Absolute Rate Expressions for Hydrogen Atom Abstraction from Molybdenum Hydrides by Carbon-Centered Radicals

Abstract

A new family of basis rate expressions for hydrogen atom abstraction by primary, secondary, and tertiary alkyl radicals in dodecane and benzyl radical in benzene from the molybdenum hydride Cp*Mo(CO)3H and for reactions of a primary alkyl radical with CpMo(CO)3H in dodecane are reported (Cp* = η5-pentamethylcyclopentadienyl, Cp = η5-cyclopentadienyl).
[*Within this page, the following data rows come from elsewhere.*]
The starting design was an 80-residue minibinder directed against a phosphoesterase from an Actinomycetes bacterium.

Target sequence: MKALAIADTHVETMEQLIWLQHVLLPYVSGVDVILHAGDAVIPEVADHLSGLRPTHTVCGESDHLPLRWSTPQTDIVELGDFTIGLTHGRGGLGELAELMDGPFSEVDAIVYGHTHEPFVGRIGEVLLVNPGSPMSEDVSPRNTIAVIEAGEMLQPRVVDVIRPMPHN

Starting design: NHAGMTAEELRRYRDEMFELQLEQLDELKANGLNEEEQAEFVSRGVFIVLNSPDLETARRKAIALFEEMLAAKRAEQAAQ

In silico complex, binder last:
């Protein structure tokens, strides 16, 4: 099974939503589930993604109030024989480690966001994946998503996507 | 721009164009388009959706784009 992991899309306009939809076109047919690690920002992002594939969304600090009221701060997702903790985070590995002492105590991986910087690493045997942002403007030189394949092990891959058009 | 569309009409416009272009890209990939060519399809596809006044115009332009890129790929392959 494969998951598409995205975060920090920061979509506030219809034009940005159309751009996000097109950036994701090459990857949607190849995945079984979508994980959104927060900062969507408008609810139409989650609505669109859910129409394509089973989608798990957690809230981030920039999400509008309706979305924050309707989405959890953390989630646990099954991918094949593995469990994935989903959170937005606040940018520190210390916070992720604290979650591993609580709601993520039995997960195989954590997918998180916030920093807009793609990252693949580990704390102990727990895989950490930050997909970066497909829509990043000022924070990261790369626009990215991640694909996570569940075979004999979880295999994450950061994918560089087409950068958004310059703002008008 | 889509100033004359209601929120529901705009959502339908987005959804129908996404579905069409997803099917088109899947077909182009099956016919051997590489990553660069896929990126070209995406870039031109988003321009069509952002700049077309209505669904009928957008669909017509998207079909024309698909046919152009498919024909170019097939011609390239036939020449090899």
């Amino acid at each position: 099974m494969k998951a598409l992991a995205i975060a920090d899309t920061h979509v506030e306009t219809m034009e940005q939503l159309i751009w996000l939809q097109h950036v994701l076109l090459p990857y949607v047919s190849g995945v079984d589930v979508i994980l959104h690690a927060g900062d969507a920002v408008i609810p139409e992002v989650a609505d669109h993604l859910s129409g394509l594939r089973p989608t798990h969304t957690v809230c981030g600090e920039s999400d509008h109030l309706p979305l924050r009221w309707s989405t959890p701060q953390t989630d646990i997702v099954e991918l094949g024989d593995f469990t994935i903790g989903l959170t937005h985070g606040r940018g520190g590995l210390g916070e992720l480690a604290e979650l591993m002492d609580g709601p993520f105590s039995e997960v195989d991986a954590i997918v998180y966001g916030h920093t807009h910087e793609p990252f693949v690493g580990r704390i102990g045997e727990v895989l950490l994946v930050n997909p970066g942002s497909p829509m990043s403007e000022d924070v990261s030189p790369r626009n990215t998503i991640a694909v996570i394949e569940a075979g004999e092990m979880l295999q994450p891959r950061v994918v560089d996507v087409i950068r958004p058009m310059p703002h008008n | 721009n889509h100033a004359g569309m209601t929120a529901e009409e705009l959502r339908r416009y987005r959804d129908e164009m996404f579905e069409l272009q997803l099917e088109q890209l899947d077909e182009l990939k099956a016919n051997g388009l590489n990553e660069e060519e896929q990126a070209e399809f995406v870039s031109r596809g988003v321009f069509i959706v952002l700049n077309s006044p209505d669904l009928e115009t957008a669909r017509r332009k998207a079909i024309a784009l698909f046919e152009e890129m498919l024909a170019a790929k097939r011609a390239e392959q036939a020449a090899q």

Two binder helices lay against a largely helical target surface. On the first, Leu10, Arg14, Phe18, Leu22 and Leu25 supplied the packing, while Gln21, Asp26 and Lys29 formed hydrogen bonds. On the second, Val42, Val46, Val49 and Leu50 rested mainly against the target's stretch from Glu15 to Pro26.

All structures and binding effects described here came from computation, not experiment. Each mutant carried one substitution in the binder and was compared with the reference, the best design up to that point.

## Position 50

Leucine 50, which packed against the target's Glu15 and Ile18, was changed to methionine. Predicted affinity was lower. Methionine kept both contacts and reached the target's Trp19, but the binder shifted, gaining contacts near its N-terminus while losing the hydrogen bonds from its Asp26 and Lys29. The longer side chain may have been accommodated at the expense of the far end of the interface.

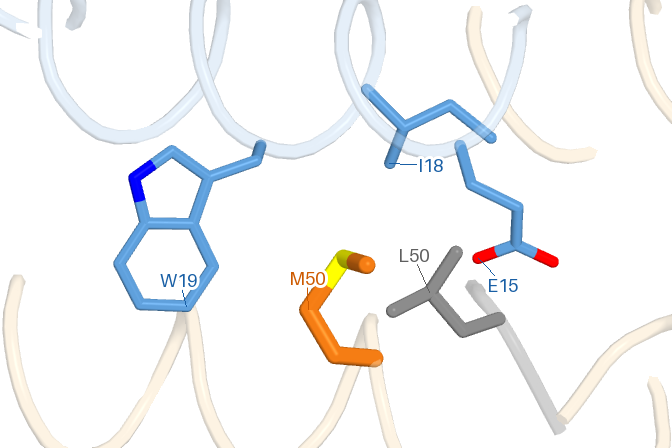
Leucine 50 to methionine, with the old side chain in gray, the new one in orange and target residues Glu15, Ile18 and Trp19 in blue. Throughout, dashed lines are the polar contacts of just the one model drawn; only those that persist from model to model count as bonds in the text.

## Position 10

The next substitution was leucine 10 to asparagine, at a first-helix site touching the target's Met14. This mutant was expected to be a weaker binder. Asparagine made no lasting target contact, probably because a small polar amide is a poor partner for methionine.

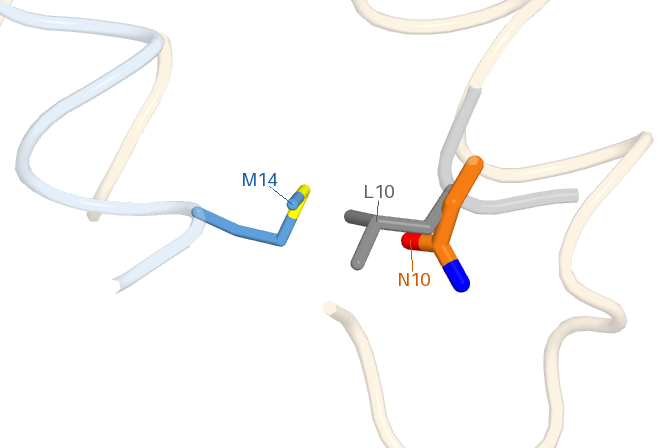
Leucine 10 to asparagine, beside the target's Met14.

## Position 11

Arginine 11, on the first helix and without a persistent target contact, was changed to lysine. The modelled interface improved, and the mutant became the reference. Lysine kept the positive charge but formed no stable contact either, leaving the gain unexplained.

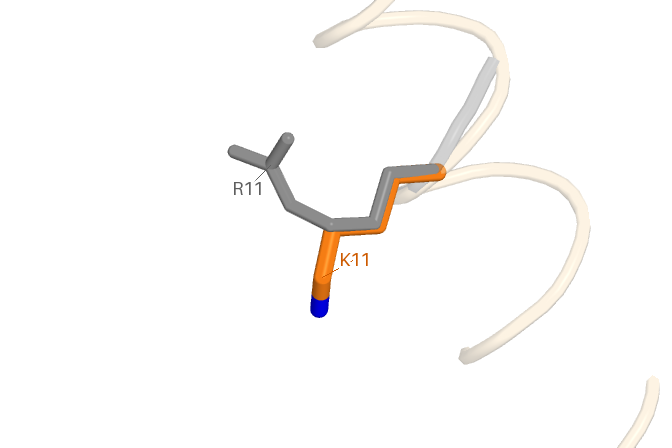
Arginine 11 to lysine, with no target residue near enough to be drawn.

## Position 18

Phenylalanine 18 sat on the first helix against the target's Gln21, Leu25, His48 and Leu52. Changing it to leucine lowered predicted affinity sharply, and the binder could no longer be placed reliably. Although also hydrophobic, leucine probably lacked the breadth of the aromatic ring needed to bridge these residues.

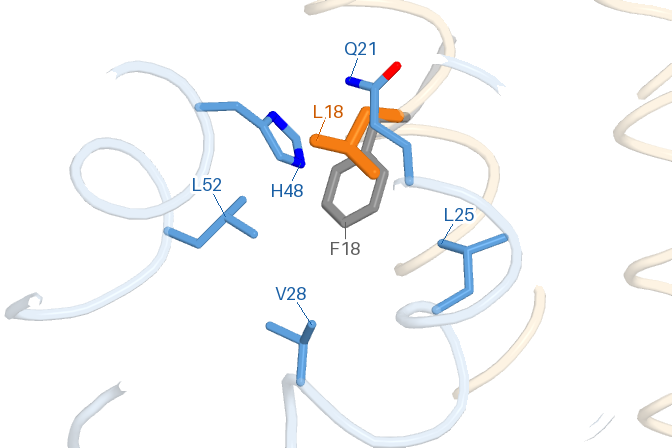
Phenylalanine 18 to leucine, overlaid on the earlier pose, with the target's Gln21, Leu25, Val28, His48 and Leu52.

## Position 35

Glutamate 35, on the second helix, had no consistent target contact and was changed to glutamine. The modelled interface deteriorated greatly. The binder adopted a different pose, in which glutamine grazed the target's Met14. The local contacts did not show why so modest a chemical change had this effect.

Rate expressions for reaction of primary, secondary, and tertiary radical clocks with Cp*Mo(CO)3H were as follow: for hex-5-enyl, log(k/M-1 s-1) = (9.27 ± 0.13) − (1.36 ± 0.22)/θ, θ = 2.303RT kcal/mol; for hept-6-en-2-yl, log(k/M-1 s-1) = (9.12 ± 0.42) − (1.91 ± 0.74)/θ; and for 2-methylhept-6-en-2-yl, log(k/M-1 s-1) = (9.36 ± 0.18) − (3.19 ± 0.30)/θ (errors are 2σ). Hydrogen atom abstraction from CpMo(CO)3H by hex-5-enyl is described by log(k/M-1 s-1) = (9.53 ± 0.34) − (1.24 ± 0.62)/θ. Relative rate constants for 1°:2°:3° alkyl radicals were found to be 26:7:1 at 298 K. Benzyl radical was found to react 1.4 times faster than tertiary alkyl radical. The much higher selectivities for Cp*Mo(CO)3H than those observed for main group hydrides (Bu3SnH, PhSeH, PhSH) with alkyl radicals, together with the very fast benzyl hydrogen-transfer rate, suggest the relative unimportance of simple enthalpic effects and the dominance of steric effects for the early transition-state hydrogen transfers. Hydrogen abstraction from Cp*Mo(CO)3H by benzyl radicals is described by log(k/M-1 s-1) = (8.89 ± 0.22) − (2.31 ± 0.33)/θ.